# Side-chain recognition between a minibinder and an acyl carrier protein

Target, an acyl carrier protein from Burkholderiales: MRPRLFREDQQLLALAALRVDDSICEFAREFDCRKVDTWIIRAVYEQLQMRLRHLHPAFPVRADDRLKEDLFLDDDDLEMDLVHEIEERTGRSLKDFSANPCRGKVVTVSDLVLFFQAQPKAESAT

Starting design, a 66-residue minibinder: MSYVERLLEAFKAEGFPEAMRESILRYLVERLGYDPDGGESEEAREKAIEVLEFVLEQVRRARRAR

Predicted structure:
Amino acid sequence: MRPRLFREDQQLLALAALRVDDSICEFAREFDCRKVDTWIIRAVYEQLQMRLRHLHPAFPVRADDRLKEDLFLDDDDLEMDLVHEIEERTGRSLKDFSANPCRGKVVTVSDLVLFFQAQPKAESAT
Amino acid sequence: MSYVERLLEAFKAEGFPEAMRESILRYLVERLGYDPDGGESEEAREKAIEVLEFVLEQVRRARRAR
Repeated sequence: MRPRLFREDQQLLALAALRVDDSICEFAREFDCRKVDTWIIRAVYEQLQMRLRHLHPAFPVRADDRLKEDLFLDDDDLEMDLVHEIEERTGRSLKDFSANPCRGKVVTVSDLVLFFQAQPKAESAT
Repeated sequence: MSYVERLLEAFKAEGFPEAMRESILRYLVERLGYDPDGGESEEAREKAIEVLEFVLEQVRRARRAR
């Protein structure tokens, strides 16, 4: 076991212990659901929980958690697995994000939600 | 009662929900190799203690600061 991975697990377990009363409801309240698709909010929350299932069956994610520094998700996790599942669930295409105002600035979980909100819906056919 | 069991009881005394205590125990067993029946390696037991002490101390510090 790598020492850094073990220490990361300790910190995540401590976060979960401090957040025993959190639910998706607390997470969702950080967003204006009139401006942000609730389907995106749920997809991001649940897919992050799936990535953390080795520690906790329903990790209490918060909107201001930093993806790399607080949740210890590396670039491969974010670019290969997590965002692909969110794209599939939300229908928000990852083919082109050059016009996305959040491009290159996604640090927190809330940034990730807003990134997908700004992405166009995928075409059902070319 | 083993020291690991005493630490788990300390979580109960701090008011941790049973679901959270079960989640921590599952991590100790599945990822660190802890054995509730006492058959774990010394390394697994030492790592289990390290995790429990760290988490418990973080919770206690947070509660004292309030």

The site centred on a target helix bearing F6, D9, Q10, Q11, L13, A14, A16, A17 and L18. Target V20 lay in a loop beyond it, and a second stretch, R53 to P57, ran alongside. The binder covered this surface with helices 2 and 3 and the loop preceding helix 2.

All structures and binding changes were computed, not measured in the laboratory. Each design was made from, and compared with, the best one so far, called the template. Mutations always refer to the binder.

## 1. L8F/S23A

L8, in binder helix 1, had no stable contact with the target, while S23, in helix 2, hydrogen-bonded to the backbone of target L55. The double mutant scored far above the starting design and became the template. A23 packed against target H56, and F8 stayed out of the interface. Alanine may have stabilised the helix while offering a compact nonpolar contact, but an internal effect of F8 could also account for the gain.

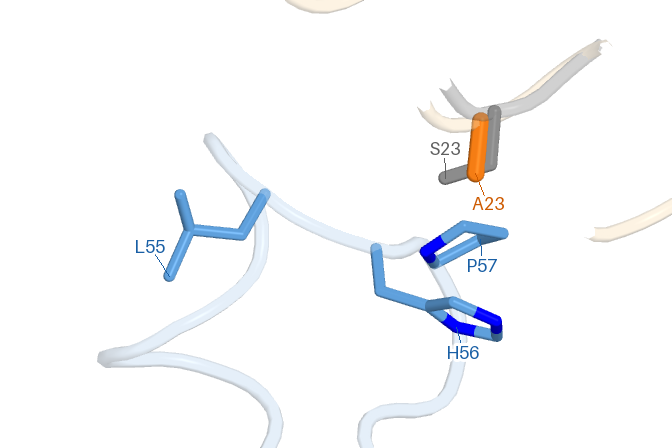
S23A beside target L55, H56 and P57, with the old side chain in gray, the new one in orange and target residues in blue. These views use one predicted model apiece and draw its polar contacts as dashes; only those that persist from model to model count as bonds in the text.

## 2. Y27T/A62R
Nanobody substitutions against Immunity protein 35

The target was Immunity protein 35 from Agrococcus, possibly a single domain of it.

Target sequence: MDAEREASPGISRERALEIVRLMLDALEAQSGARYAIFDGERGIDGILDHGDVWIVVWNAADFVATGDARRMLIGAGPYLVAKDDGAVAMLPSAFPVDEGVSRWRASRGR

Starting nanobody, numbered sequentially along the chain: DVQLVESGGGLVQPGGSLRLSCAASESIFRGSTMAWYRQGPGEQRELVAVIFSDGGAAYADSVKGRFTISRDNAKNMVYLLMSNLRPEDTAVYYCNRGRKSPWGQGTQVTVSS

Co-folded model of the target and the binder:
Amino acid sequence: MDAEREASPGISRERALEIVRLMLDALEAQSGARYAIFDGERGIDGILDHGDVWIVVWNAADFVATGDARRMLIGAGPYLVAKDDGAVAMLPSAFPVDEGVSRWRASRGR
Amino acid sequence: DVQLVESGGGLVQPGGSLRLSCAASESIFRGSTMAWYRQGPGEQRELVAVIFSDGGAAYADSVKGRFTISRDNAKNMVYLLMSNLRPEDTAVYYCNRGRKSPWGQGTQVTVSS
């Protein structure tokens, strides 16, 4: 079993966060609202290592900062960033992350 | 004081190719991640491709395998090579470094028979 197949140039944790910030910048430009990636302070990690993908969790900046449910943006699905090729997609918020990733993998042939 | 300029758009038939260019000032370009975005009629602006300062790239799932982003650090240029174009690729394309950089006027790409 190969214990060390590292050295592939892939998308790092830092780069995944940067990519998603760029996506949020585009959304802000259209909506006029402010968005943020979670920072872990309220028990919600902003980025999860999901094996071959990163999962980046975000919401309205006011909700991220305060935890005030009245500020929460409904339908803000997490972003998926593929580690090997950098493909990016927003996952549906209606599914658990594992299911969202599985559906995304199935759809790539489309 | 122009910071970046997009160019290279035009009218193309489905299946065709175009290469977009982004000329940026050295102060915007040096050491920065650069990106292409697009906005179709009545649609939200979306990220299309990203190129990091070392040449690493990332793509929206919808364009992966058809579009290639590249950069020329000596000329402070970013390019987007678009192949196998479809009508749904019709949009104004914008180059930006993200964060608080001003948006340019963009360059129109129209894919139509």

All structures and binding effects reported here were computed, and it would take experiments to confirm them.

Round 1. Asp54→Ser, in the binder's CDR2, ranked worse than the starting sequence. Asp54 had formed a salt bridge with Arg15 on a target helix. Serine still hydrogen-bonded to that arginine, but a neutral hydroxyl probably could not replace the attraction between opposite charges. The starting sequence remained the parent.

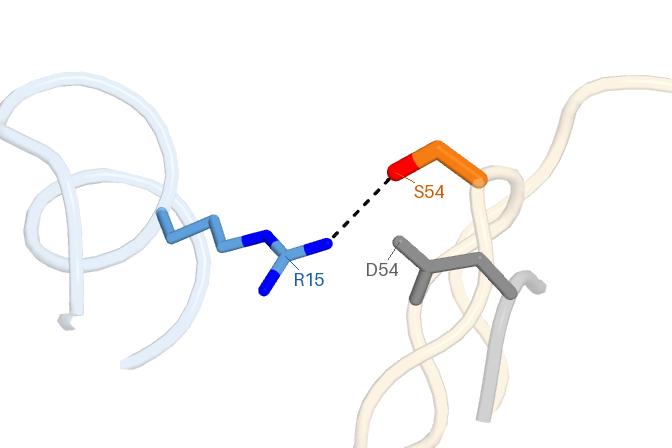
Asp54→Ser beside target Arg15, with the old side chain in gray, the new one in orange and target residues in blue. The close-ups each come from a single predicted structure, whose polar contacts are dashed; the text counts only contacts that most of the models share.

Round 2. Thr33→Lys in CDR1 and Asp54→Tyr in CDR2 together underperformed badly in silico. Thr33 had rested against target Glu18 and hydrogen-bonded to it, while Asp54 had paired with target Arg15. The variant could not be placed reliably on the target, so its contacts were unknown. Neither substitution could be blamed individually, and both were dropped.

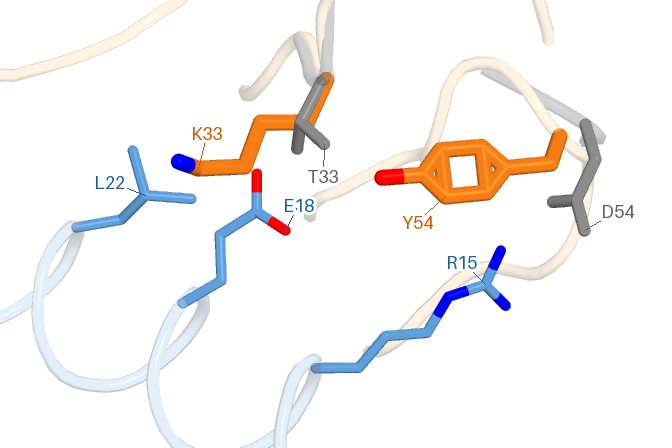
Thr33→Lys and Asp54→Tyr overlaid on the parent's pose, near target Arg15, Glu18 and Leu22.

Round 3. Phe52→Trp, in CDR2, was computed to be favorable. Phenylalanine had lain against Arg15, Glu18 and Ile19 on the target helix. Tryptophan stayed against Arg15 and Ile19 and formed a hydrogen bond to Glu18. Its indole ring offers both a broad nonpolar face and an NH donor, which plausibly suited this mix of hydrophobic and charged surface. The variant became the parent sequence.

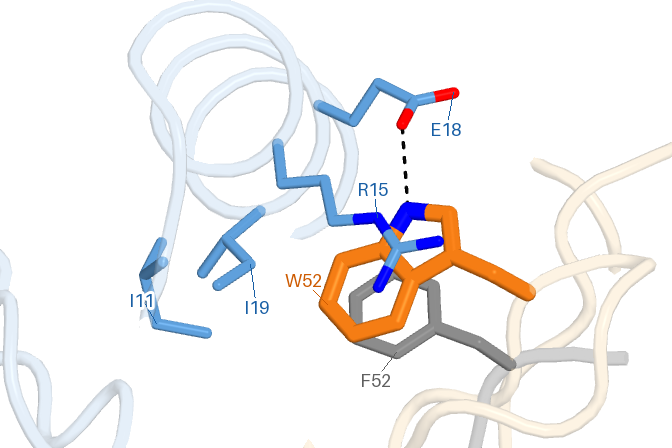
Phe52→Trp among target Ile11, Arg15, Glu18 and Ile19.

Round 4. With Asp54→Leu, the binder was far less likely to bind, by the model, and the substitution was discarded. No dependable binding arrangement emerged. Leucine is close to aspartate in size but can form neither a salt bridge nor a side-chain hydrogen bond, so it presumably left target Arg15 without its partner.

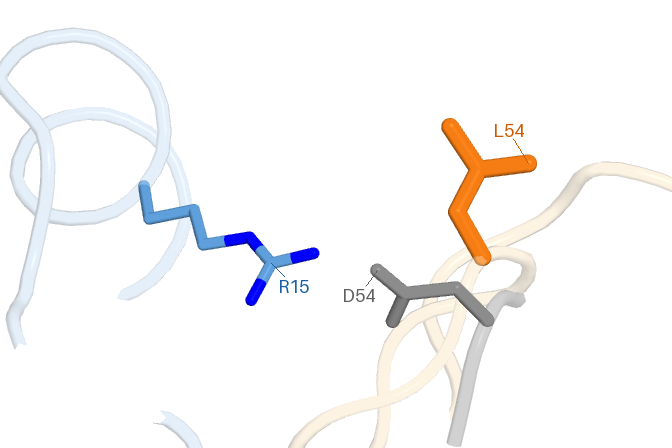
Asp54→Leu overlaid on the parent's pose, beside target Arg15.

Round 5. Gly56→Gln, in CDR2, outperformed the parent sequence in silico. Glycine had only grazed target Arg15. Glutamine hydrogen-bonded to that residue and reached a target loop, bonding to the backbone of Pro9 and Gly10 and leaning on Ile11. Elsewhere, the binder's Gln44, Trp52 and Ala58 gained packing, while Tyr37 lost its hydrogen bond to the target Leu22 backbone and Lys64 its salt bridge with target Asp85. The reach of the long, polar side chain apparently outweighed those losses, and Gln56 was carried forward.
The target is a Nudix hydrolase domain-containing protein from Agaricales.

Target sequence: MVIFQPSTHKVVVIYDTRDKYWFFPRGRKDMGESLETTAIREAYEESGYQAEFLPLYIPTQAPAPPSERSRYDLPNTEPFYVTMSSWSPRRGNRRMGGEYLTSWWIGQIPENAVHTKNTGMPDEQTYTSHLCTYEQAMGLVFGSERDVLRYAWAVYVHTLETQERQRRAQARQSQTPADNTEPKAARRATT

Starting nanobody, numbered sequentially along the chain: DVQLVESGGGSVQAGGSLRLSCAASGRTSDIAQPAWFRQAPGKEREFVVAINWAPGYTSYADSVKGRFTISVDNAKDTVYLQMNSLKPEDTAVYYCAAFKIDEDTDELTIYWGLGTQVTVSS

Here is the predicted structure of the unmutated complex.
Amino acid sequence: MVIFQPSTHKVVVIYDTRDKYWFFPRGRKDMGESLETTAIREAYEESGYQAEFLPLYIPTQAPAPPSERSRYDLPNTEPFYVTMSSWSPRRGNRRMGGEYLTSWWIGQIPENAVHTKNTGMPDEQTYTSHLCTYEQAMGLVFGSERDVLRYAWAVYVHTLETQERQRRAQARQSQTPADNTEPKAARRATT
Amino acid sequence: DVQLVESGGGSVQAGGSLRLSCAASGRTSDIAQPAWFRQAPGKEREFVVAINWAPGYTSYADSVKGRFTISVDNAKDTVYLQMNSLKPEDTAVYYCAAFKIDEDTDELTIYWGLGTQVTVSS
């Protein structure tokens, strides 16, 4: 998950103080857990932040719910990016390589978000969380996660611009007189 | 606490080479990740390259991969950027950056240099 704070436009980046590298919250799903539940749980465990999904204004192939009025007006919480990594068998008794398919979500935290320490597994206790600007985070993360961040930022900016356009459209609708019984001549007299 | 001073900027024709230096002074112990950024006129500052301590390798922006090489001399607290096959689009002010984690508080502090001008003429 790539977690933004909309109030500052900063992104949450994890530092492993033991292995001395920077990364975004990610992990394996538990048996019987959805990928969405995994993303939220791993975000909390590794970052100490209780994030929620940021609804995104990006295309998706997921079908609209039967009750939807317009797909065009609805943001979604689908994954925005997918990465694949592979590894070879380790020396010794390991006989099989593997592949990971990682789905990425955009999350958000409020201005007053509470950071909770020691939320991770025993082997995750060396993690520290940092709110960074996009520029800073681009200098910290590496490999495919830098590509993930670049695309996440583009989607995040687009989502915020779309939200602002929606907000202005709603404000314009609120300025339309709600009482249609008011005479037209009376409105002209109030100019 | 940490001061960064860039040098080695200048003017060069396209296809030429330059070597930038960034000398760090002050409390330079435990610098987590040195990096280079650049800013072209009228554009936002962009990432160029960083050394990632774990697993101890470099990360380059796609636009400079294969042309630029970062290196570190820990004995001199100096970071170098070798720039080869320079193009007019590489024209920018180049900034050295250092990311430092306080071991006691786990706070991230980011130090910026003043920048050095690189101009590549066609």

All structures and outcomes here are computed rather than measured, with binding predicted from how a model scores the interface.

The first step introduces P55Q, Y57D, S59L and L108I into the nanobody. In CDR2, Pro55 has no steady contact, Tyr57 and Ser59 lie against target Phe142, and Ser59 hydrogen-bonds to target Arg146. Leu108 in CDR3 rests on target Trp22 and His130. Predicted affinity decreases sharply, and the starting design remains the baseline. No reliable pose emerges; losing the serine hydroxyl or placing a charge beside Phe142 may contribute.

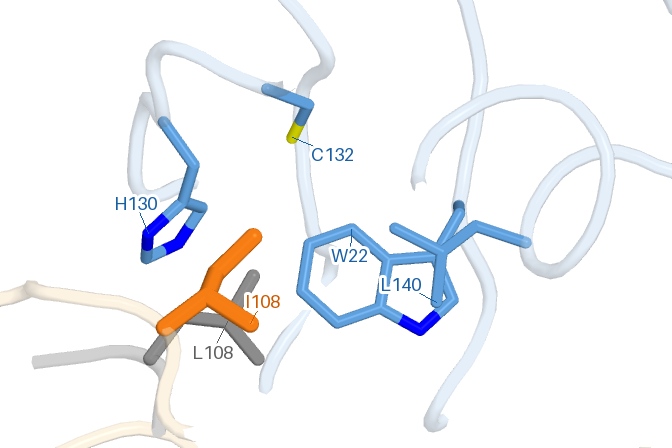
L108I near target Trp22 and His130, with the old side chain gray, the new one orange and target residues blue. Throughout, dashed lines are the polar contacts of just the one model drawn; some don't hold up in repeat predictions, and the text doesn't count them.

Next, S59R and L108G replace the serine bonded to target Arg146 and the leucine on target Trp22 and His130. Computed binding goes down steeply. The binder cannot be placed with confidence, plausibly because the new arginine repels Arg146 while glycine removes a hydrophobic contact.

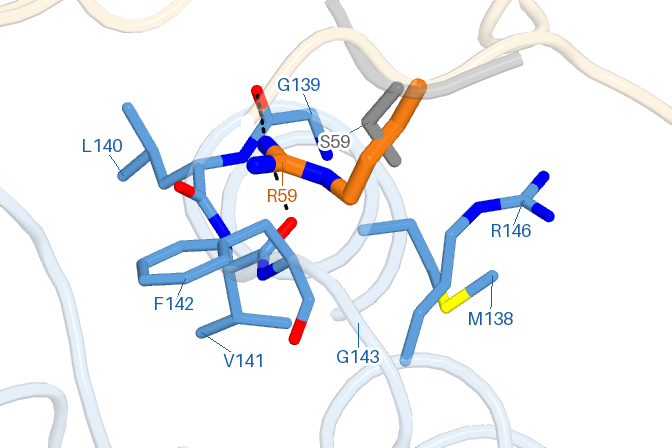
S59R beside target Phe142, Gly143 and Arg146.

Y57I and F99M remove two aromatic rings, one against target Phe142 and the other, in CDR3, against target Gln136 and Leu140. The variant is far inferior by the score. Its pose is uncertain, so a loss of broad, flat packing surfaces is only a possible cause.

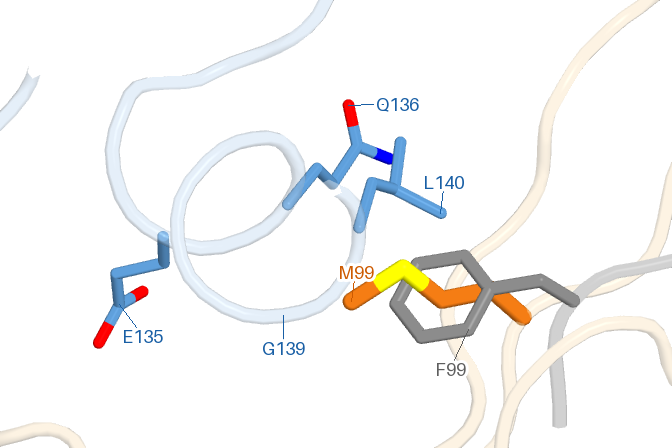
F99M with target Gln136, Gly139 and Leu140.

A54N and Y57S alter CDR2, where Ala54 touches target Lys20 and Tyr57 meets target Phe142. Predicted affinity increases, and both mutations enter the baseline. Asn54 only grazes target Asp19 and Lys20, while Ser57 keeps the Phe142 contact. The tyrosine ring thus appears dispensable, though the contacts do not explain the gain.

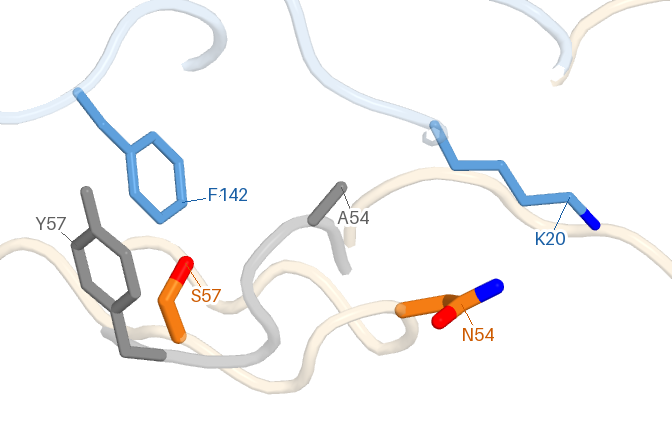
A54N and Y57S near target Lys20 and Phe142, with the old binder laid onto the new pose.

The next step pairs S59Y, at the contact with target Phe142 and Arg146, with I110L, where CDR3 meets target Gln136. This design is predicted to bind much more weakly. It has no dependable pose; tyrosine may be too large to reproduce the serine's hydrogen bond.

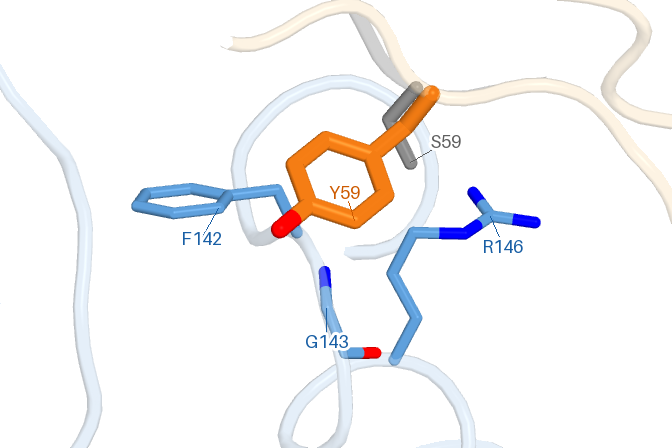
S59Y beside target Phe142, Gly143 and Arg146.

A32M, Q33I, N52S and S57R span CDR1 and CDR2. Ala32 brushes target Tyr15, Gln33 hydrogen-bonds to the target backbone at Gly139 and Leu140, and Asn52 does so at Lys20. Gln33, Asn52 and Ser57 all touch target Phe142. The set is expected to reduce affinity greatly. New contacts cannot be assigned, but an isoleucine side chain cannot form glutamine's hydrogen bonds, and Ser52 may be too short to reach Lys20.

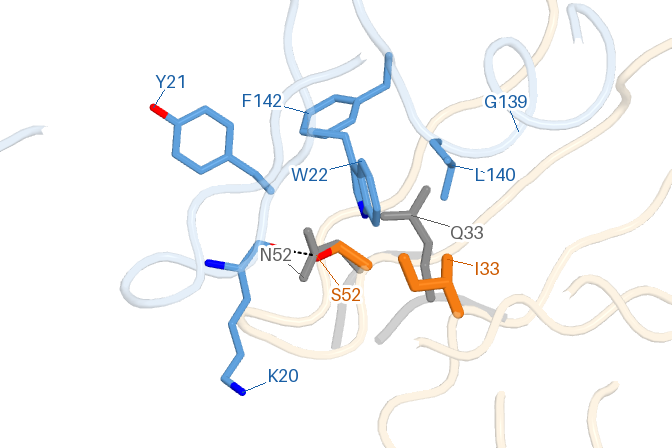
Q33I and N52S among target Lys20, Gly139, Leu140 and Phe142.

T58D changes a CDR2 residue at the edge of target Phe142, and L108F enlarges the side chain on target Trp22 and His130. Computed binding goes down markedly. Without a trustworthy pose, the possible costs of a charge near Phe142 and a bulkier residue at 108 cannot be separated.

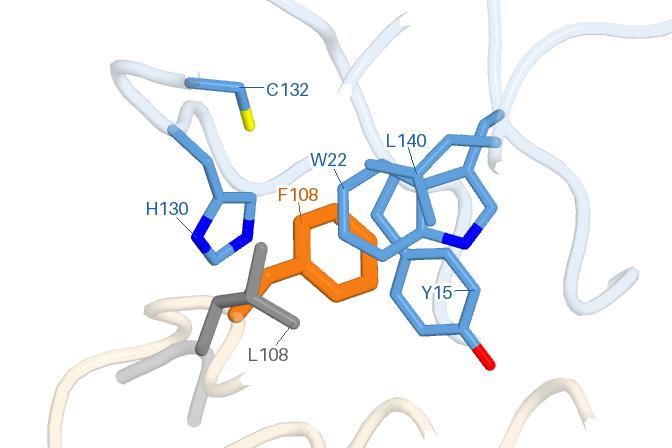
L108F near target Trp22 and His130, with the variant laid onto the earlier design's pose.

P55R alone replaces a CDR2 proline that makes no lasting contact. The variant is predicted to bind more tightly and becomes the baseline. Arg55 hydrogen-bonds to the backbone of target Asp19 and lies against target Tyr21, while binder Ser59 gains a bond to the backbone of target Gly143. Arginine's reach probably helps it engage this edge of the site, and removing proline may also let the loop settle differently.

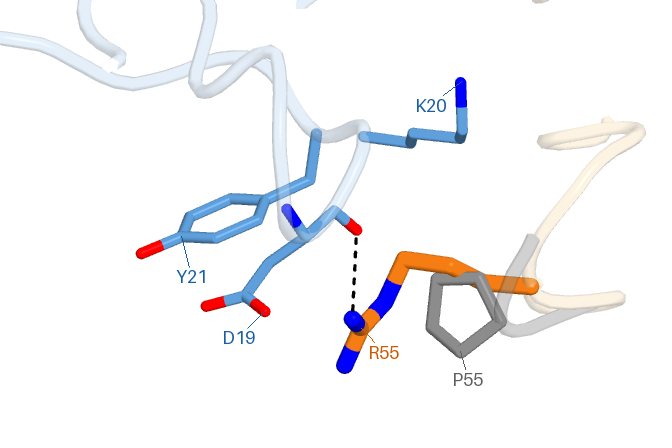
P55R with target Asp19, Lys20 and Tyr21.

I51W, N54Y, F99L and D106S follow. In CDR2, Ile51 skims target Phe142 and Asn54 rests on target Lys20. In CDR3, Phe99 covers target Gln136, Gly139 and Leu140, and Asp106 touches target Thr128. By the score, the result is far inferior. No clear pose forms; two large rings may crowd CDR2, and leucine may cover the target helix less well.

========

- Exercise -
Write only the number of lines in the data above that include "between".

- Output of the exercise -
2